Labs and lecture theatres have been built to accommodate the larger class size and in addition lecture theatres have the capacity to stream a class to distant horizons.
The clinical learning environment has also been expanded. The university has its teaching hospital adjacent to the main campus. The hospital is improving its range of services and its technology infrastructure, which will enhance how we teach and expose students to clinical cases.
However, there has always been a principle of diversity in building richness in the learning experience of students. So as far back as in the '80s students had the opportunity to go to the Kingston Public Hospital (KPH) for clinical experience. Today, the university has nine affiliate teaching and learning sites across Jamaica, working in conjunction with the teaching delivered at the University Hospital of the West Indies.

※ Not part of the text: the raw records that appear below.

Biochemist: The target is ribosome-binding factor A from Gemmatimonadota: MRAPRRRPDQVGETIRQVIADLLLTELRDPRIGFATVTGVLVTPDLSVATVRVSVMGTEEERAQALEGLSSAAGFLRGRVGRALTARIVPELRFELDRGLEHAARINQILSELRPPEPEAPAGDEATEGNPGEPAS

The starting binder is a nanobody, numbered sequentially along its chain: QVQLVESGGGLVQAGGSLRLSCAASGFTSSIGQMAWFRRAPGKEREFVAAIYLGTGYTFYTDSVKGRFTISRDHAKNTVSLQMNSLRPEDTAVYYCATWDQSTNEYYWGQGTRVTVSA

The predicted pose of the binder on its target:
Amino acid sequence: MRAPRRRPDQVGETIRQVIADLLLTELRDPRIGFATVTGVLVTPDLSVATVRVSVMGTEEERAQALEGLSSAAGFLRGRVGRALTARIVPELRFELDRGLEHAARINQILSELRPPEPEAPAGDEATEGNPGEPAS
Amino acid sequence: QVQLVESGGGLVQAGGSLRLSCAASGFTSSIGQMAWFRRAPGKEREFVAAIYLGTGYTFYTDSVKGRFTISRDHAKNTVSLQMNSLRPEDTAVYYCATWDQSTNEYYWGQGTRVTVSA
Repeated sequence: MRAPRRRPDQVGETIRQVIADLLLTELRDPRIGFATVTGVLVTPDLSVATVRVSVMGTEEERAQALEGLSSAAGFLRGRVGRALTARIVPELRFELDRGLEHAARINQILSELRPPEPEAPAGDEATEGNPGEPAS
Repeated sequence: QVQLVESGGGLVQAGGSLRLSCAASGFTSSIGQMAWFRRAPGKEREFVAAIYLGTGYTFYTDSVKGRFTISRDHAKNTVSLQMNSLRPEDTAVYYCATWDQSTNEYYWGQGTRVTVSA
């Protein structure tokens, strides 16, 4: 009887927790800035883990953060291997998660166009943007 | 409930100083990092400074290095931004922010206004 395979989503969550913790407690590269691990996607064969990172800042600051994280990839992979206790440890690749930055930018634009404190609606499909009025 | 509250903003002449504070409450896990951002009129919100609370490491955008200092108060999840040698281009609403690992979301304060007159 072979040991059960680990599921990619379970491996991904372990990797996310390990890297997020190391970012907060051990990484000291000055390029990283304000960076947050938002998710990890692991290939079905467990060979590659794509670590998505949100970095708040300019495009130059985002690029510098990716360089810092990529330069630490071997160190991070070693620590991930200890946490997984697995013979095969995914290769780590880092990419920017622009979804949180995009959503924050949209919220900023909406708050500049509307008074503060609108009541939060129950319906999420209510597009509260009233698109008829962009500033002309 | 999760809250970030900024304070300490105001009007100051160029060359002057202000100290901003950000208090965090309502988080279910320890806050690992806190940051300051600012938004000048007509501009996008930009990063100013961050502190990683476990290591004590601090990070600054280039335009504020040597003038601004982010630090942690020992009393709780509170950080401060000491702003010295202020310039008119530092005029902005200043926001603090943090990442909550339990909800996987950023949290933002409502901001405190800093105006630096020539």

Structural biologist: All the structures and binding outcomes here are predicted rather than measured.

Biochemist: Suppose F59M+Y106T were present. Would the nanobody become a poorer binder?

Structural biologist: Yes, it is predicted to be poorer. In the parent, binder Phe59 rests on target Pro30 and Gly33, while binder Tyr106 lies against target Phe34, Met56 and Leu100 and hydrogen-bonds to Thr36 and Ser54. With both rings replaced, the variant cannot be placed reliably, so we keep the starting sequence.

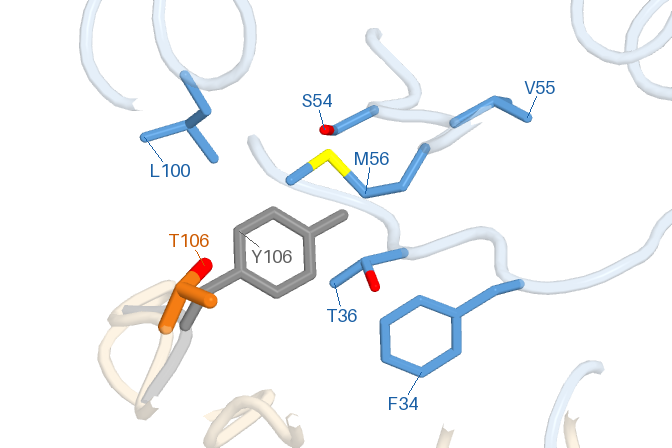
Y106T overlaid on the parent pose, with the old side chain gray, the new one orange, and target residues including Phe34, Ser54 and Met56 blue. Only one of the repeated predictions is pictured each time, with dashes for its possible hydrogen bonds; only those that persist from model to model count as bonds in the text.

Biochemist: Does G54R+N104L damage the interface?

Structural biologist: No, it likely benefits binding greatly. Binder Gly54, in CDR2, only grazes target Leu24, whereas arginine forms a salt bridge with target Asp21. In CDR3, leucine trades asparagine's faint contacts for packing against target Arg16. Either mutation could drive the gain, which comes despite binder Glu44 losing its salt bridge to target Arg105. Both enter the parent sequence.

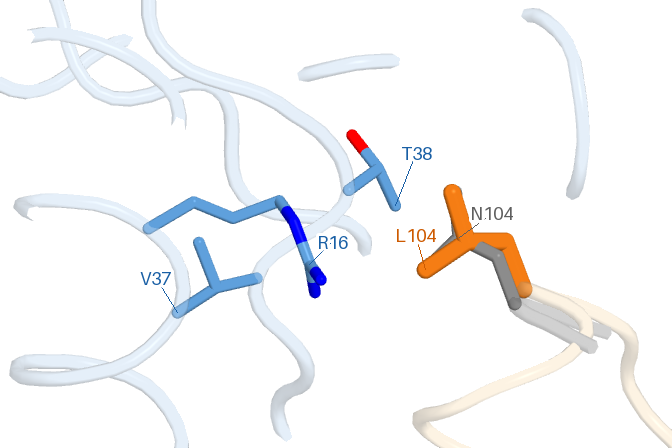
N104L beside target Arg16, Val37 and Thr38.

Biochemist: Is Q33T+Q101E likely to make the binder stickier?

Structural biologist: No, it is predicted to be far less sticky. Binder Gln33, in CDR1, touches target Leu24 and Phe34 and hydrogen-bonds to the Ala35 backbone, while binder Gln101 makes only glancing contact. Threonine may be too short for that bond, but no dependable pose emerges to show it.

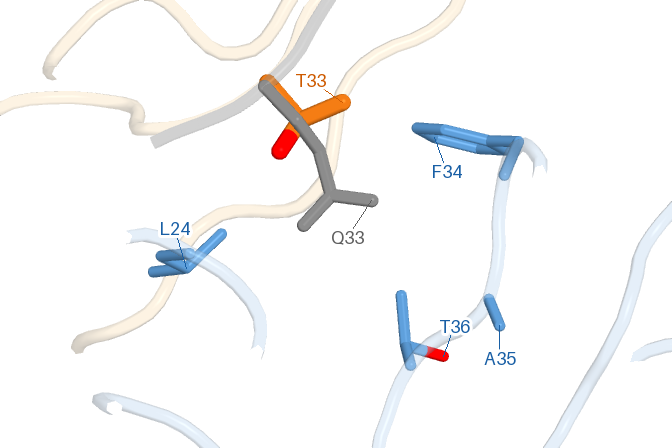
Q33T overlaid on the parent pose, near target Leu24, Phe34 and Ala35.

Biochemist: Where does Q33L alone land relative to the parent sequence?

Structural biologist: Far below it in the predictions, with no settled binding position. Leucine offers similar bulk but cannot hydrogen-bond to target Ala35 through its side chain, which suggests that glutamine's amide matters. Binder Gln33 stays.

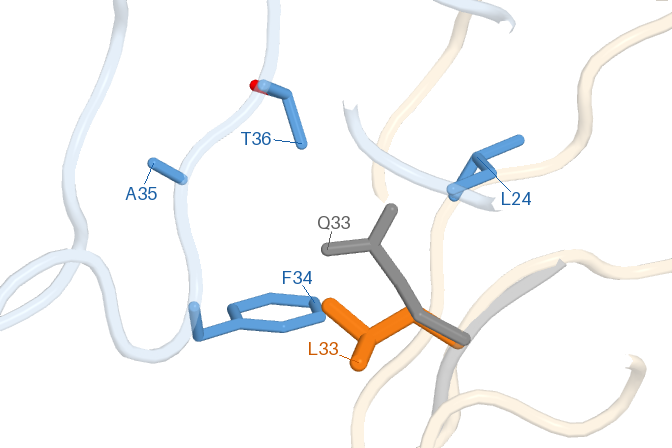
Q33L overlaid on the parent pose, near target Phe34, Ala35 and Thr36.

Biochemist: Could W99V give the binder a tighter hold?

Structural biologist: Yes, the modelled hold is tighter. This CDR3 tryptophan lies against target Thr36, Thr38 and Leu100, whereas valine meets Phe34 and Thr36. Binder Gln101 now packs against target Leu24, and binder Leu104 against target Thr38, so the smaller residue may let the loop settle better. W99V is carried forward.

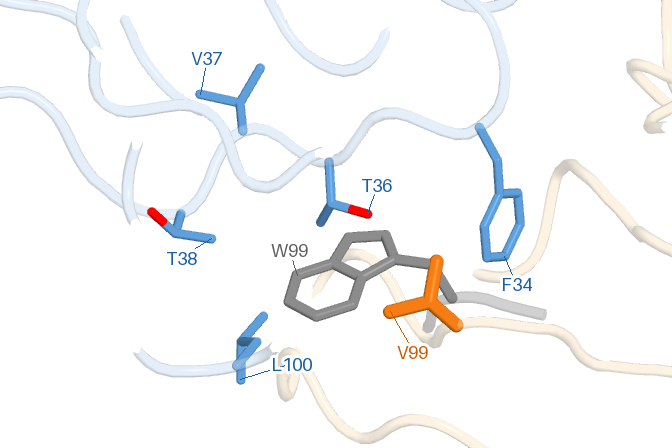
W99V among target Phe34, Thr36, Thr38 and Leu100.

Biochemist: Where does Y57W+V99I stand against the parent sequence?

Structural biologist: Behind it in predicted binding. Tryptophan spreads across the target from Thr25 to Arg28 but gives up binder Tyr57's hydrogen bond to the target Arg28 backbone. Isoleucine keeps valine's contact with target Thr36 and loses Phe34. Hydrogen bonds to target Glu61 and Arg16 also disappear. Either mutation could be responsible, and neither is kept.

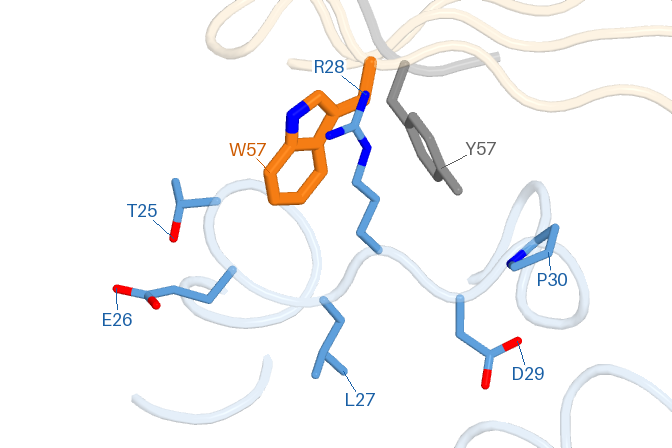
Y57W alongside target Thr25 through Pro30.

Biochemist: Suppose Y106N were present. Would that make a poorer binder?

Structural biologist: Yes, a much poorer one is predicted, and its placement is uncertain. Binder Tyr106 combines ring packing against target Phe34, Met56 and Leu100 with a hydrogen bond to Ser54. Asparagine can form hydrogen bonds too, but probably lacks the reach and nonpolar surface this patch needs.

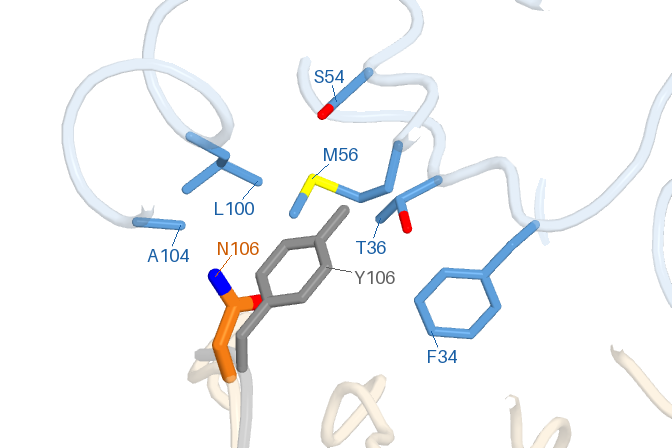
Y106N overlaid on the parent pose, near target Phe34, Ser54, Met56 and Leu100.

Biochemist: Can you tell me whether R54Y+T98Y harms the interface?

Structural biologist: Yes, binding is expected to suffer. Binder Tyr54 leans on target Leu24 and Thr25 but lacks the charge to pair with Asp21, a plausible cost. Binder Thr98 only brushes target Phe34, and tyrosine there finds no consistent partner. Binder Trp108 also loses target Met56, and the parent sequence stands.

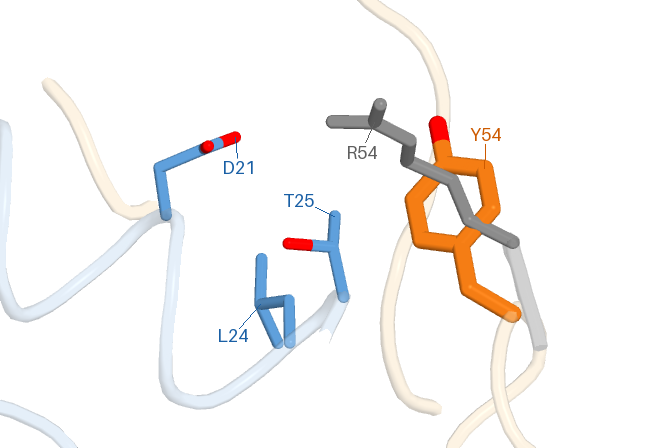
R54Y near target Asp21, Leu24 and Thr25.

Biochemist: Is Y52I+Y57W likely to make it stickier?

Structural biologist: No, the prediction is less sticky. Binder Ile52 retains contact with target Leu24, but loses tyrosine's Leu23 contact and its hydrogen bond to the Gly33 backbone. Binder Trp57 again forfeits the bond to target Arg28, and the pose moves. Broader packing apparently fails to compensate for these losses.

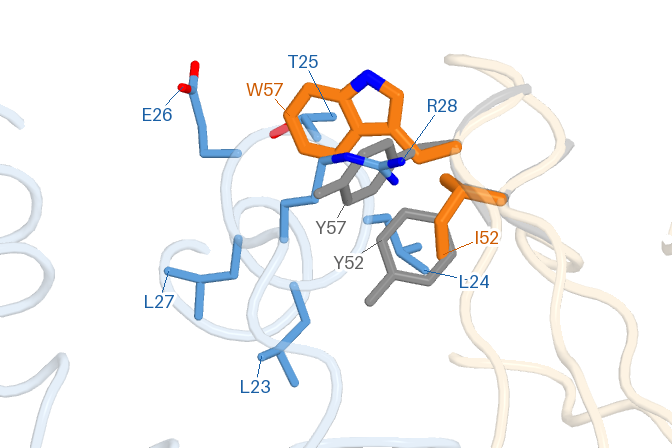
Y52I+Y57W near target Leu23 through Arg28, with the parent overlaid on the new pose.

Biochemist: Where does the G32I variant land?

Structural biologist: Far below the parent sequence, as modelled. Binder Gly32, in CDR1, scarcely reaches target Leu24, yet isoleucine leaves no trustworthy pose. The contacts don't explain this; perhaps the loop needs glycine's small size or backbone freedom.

The closer partnership with the Ministry of Health in educating students within the health system is also best practice in medical education.
The strategy of growing the medical school not only saw to expansion of the facilities, resources and clinical opportunities, but it also embraced a philosophy of affording students exposure to diverse clinical settings.
This is facilitated through partnerships with international universities for internship and student exchange, and even combined into their curriculum as can be seen in our radiology programme.
Growth is the mantra being expressed more and more in international medical schools. Canada in the last 12 years doubled its intake at medical schools with the actual number of schools increasing from 16 to 17 but the number of teaching sites for these schools increasing by over 50 per cent.
Medical school, in addition to being a unique learning environment, is a setting that has a lot of examinations. Assessing students' performance is something that is always on the minds of faculty, as we wish to ensure proficiency in our students.
Where a topic is not covered for whatever reason, students have the chance to meet that material again in the same course through tutorials or later on in another part of the programme. This is facilitated through having a spiral curriculum where we build connections across materials as we grow the competence of students.
As dean, I am implementing better tracking of students and curriculum, using a continuous quality improvement framework. This will provide greater assurance of all stakeholders, including students, that quality outcomes are being achieved.
The medical school is as vibrant a place in 2017 as it was in 1979 when I entered. When I received the Allenbury prize for the best clinical performance across the region, at the end of my training, it was a testament not only to my efforts as a student but also the quality apprenticeship experience of the medical school.
In 2017, the medical school at Mona is still performing. The Allenbury Prize was achieved at Mona in 2017, and the highest mark in the surgery exam was also claimed at our school.
Our medical school has embraced change. We have grown in size and opened our doors to new ways of teaching and learning, supported by technology using expanded and diverse clinical settings.
The essence of the experience is still one of apprenticeship. We have maintained accreditation with the Caribbean Accreditation Authority for Medicine and other health professions, and despite the growing pains the academy has a strong and vital pulse.
- Dr Tomlin Paul is the recently appointed Dean of the Faculty of Medical Sciences, UWI, Mona.